• [YOUR TASK]: Search the data for the string "pose" and copy each line in which it appears.

== Segment start ==

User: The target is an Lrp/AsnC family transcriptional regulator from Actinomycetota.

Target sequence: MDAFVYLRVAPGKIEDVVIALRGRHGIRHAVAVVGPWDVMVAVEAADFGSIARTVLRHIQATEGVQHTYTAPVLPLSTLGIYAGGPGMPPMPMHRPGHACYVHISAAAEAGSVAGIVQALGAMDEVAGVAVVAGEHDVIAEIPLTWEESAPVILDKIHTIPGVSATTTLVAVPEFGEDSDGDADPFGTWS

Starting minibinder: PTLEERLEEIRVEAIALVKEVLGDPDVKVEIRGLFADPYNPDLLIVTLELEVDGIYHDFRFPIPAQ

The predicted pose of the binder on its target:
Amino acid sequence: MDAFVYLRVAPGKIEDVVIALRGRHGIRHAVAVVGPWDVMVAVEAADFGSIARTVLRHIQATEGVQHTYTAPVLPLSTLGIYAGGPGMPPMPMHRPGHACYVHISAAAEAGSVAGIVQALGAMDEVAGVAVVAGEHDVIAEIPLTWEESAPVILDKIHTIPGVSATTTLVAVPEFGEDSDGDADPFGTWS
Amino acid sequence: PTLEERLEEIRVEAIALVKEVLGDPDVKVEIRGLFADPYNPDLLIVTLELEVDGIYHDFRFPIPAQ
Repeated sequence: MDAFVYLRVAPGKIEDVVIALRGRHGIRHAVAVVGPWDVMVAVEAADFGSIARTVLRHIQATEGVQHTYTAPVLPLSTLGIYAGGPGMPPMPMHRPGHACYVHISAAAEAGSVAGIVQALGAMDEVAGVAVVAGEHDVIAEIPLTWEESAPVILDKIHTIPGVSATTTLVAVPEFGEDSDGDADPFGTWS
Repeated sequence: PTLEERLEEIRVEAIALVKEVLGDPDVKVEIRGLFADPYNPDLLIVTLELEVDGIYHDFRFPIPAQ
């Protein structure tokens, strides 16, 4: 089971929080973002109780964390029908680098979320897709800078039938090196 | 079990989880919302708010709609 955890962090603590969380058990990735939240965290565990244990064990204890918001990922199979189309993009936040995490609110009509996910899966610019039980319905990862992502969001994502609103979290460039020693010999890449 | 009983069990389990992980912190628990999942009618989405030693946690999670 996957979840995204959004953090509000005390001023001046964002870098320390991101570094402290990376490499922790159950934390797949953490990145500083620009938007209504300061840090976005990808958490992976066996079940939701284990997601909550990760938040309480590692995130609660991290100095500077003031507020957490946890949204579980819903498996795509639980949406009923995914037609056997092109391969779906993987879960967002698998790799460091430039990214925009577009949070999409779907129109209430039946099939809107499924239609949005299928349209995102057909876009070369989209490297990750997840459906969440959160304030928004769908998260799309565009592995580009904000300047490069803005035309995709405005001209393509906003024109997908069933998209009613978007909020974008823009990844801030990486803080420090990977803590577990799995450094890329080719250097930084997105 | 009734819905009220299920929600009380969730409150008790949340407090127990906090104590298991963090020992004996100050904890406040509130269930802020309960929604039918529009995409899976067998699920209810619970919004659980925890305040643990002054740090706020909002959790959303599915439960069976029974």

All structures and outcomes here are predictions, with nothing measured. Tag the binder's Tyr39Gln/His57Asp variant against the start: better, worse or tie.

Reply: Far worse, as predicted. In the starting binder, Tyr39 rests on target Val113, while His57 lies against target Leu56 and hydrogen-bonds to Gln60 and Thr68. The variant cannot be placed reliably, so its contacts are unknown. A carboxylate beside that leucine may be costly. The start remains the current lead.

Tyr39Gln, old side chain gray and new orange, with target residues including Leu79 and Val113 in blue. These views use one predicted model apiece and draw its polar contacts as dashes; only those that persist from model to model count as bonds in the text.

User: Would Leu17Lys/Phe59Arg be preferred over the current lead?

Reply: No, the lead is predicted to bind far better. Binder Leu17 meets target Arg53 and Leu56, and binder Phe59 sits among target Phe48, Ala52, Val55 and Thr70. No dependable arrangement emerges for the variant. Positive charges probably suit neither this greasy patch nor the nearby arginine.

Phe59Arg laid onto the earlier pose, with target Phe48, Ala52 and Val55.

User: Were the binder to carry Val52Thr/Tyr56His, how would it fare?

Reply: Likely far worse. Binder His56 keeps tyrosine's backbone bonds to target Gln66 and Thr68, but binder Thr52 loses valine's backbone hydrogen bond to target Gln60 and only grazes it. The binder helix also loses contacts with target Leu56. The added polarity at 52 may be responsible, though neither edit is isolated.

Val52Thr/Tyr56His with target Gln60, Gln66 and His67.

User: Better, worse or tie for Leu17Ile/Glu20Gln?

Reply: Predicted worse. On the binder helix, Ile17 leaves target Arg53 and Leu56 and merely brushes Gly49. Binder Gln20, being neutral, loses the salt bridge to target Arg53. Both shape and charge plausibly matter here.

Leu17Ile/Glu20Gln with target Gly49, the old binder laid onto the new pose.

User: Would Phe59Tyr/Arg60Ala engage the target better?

== Segment end ==

• [ANSWER SPACE]:
The predicted pose of the binder on its target:
Phe59Arg laid onto the earlier pose, with target Phe48, Ala52 and Val55.
Leu17Ile/Glu20Gln with target Gly49, the old binder laid onto the new pose.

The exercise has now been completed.